* [PROBLEM REQUIREMENTS]: Your job is to set down the stretch of entries that opens with the line containing "Step 5 is Thr49" and closes with the line containing "Thr49 to Val beside". Keep both end lines, copy each exactly, and add nothing.

▼▼▼

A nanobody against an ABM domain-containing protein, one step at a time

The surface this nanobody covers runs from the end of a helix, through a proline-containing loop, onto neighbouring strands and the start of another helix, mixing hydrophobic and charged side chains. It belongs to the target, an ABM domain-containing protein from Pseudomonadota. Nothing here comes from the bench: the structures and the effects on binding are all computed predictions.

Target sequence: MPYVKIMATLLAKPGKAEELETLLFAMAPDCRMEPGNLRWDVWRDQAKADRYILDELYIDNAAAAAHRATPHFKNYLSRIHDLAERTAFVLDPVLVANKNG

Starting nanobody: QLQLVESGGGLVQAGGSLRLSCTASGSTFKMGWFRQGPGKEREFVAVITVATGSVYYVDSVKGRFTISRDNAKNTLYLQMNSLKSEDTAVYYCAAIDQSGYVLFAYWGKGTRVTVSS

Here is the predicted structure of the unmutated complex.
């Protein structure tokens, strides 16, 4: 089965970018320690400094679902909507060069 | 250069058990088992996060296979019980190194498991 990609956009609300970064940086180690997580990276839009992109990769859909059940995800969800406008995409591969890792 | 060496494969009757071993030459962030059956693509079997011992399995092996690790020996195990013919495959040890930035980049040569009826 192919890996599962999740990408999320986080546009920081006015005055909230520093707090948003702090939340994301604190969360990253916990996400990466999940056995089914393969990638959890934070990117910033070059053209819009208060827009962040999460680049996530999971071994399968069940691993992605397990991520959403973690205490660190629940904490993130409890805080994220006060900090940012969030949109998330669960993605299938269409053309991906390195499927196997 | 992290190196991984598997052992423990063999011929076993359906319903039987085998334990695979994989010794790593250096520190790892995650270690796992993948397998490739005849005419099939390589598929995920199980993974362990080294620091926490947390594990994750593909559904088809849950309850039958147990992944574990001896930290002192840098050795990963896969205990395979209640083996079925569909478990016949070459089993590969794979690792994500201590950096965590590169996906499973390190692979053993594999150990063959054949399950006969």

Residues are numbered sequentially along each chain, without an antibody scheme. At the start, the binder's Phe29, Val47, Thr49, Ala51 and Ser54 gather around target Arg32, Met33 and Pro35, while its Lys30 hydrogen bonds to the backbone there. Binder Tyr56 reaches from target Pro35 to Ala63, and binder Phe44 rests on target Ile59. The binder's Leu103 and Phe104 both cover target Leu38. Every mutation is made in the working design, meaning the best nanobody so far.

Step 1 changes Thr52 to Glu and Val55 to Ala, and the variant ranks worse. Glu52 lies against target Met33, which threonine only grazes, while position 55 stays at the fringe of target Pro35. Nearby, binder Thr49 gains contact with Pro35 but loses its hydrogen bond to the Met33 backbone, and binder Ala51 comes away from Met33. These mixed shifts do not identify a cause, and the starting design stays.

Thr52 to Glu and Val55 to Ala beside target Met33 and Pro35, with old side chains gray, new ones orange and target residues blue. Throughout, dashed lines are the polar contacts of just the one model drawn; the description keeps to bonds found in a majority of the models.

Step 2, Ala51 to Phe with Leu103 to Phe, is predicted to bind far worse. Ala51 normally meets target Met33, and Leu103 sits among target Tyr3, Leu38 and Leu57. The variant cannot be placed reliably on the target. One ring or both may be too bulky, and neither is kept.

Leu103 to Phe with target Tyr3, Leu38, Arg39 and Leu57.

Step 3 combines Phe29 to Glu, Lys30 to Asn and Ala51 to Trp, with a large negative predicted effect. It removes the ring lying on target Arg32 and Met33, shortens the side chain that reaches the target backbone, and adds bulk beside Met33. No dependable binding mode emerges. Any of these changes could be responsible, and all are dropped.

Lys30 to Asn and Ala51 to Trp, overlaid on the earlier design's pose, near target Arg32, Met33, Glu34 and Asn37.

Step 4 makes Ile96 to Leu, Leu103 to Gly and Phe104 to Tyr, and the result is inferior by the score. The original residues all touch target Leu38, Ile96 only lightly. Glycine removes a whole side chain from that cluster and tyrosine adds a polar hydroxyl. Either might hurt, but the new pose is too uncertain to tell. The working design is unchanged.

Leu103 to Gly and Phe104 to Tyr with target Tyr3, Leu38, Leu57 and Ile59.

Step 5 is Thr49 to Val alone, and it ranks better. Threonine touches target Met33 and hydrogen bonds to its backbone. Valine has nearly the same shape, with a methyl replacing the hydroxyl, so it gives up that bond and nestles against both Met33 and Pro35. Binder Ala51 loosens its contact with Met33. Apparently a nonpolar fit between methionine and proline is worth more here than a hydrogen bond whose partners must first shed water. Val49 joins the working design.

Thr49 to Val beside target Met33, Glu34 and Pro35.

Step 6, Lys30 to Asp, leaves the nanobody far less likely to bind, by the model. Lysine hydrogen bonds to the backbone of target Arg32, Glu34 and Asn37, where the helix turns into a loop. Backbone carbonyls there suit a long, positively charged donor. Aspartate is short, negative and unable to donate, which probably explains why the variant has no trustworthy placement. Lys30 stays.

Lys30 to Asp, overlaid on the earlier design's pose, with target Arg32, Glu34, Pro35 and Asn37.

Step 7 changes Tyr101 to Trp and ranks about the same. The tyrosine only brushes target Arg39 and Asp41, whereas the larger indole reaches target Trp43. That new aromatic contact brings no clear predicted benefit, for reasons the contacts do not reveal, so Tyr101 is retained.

▲▲▲

* [ANSWER TO THIS TASK]:
Step 5 is Thr49 to Val alone, and it ranks better. Threonine touches target Met33 and hydrogen bonds to its backbone. Valine has nearly the same shape, with a methyl replacing the hydroxyl, so it gives up that bond and nestles against both Met33 and Pro35. Binder Ala51 loosens its contact with Met33. Apparently a nonpolar fit between methionine and proline is worth more here than a hydrogen bond whose partners must first shed water. Val49 joins the working design.

Thr49 to Val beside target Met33, Glu34 and Pro35.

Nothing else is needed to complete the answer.